What is a Coup Contrecoup Brain Injury?
Numerous accidents and situations can result in brain injuries. A blow to the head can cause severe damage to the brain at the site of the blow. It can also cause damage to other areas of the brain.
However, you do not have to receive a blow to the head to sustain a brain injury. A strong jolt that causes your head or neck to move violently or snap back and forth can also cause a brain injury. Because severe brain damage could result in permanent impairments or life-threatening conditions, it is wise to see a doctor as soon as possible after any accident or incident that could result in a brain injury.
What Are Coup Contrecoup Brain Injuries?
Before discussing coup contrecoup brain injuries, it can help understand how contrecoup and coup brain injuries occur.
How Do Coup Brain Injuries Occur?
A coup brain injury occurs when you receive a blow to the head. For example, your head might strike the window or steering wheel in a car accident. Your head could strike the floor in a slip and fall accident, or a piece of flying debris could hit your head during a truck accident.
The damage to the brain is directly beneath the blow to the head. It can be difficult to diagnose a coup brain injury because there may not be an outward sign of injury to the head. However, the brain could swell or bleed at the site of injury.
How Do Contrecoup Brain Injuries Occur?
A contrecoup brain injury is an injury to the opposite side of the brain from the blow. The brain shifts violently within the skull, striking the opposite side of the skull. The result can include bleeding, swelling, nerve damage, and tissue damage.
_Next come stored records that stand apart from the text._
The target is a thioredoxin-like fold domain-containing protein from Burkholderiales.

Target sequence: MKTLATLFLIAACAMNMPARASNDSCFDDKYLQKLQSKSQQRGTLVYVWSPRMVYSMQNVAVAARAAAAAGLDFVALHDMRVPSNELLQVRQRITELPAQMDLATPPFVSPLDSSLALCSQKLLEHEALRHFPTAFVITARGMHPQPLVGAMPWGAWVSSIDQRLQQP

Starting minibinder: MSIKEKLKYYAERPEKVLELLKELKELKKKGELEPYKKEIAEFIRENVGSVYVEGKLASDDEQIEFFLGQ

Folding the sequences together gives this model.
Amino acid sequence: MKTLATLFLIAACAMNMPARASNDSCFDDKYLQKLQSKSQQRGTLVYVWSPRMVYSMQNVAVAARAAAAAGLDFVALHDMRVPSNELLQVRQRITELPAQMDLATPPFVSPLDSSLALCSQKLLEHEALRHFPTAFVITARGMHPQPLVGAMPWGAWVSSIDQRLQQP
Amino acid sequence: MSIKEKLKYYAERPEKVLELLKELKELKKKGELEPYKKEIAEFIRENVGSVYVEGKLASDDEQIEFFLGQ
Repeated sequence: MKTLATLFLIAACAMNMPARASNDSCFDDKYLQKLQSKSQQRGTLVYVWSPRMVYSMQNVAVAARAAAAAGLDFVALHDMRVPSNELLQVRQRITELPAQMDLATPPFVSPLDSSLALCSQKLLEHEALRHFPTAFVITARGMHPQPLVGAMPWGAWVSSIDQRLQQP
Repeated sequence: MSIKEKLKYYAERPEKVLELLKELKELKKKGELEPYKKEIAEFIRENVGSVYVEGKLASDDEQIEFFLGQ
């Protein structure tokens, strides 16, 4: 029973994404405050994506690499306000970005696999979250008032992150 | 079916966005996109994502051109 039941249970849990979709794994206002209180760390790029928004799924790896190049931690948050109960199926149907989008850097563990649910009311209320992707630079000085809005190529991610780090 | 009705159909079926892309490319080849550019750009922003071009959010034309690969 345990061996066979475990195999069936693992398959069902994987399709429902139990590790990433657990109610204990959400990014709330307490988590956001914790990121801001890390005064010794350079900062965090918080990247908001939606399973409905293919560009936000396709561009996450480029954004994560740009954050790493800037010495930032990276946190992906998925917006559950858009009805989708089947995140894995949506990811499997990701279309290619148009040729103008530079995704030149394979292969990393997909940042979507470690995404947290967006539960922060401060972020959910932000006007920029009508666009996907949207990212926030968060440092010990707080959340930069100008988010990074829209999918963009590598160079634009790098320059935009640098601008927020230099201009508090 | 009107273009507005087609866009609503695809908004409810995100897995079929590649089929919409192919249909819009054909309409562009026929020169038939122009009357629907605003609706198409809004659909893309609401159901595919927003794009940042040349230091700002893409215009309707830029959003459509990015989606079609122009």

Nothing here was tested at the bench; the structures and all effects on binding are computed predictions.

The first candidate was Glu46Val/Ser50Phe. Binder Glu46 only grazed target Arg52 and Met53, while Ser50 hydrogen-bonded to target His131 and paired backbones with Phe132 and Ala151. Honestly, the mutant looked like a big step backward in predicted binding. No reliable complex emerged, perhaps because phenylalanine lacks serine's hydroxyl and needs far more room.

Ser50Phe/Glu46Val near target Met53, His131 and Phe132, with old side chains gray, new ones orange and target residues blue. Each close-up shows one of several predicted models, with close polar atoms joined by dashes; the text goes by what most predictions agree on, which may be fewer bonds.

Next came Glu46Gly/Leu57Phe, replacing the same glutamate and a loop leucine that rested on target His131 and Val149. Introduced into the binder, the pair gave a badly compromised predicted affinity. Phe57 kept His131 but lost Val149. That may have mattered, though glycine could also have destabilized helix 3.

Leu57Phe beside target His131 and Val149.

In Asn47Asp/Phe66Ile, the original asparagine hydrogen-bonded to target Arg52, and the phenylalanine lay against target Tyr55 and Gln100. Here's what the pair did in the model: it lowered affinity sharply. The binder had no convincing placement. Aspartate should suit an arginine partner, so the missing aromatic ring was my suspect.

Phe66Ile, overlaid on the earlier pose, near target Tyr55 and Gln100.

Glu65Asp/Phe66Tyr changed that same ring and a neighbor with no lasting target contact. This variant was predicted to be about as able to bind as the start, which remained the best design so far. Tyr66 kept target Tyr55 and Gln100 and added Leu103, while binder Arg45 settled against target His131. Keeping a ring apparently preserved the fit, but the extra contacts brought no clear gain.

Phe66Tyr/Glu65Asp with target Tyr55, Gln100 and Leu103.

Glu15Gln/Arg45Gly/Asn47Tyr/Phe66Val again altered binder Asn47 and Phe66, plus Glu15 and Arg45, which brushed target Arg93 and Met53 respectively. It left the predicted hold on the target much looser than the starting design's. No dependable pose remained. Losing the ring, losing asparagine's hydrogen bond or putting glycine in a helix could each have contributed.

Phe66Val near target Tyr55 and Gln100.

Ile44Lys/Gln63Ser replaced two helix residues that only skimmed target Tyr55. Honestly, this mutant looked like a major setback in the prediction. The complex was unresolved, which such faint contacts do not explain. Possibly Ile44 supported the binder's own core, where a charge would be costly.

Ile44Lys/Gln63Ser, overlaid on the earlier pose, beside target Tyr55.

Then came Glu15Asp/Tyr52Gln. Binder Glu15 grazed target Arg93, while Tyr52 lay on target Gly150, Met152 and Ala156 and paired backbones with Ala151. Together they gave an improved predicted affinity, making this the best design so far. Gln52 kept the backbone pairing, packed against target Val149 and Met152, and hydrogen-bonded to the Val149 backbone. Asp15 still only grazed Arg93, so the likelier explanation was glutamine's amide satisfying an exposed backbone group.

Because doctors may be focused on the side of the head that received the blow, they may not immediately diagnose the contrecoup brain injury. Without treatment, the person could sustain permanent brain damage and life-threatening conditions.
How Do Coup Contrecoup Brain Injuries Occur?
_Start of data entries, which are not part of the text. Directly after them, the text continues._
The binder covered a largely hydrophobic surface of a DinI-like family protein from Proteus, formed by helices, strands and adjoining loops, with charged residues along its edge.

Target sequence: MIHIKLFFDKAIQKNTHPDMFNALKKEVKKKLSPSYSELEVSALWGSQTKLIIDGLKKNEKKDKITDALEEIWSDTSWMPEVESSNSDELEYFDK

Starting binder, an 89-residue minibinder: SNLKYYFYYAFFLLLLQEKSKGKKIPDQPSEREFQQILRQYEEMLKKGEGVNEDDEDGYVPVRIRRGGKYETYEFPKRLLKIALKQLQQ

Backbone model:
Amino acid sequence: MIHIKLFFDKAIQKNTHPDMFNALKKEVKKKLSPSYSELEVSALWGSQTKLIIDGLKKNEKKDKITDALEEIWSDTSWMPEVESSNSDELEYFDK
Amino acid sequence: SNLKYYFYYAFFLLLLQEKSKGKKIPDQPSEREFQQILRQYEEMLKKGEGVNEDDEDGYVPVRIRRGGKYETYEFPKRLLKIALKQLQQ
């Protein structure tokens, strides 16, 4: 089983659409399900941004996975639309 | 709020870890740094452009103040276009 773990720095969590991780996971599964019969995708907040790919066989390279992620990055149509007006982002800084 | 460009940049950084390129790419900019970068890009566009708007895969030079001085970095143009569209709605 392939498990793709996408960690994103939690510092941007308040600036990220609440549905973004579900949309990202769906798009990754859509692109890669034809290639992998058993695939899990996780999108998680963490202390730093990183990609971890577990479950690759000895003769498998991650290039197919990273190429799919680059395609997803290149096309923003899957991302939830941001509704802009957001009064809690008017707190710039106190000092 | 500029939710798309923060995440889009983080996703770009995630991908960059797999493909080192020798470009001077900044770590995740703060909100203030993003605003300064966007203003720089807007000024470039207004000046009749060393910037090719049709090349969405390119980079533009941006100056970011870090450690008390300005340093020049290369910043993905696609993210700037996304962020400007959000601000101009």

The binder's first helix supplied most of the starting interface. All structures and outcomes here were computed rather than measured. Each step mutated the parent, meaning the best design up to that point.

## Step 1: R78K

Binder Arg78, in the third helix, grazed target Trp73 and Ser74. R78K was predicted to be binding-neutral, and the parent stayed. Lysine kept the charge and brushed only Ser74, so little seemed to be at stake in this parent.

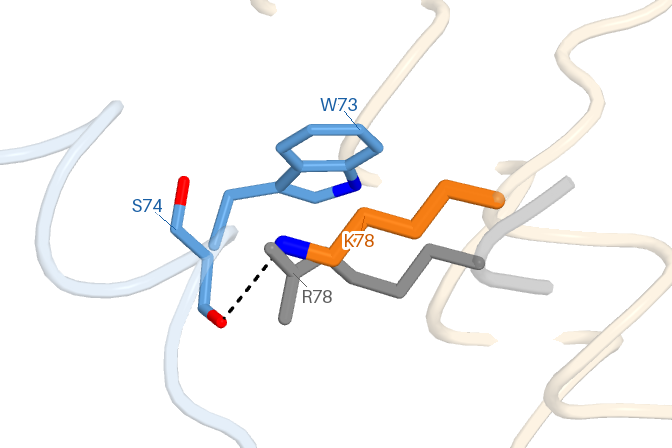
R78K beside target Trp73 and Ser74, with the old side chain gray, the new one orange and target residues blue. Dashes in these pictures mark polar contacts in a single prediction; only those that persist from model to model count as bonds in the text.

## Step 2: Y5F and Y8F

This type of brain injury occurs in the same way as other brain injuries. However, the brain damage occurs on both sides of the brain.
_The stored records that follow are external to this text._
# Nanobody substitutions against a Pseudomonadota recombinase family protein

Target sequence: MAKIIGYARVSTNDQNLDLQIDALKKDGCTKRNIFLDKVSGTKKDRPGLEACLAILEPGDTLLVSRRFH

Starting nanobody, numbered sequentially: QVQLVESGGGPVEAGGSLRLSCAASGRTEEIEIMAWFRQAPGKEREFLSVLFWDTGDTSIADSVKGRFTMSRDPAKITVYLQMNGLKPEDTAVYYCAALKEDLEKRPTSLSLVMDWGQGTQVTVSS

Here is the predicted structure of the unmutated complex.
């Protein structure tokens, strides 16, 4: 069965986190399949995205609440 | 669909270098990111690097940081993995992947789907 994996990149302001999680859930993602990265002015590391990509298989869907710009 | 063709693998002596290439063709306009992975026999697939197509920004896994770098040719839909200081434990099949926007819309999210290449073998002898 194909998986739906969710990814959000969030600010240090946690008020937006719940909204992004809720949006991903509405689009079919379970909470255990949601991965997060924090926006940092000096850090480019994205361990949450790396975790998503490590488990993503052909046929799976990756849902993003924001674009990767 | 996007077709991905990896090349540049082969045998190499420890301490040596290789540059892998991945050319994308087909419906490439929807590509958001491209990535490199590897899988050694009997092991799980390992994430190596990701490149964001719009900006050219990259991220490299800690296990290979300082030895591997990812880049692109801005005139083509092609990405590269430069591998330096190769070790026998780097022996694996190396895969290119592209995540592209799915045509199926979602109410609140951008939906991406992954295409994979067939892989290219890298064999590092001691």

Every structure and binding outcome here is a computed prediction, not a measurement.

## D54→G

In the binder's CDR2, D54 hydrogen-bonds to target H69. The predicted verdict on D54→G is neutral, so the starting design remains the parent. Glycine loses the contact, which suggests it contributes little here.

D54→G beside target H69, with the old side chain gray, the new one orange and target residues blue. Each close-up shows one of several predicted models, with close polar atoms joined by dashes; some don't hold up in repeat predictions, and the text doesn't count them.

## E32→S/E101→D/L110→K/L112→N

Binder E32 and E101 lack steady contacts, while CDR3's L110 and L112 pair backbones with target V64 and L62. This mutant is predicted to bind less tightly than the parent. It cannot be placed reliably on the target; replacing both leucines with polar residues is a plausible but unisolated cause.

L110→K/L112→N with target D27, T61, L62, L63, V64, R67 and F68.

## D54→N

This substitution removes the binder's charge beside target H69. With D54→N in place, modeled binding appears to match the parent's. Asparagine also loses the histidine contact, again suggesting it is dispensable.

For example, a person is struck on the head at a construction site. He sustains brain damage at the site of impact. However, the force of the blow to the head causes the brain to strike the skull on the opposite side of the blow, causing an injury at the site directly across from the blow.
The damage to the brain could be more severe on one side than on the other side. Because the different areas of the brain control different body functions, numerous bodily functions can be impaired from a coup contrecoup brain injury.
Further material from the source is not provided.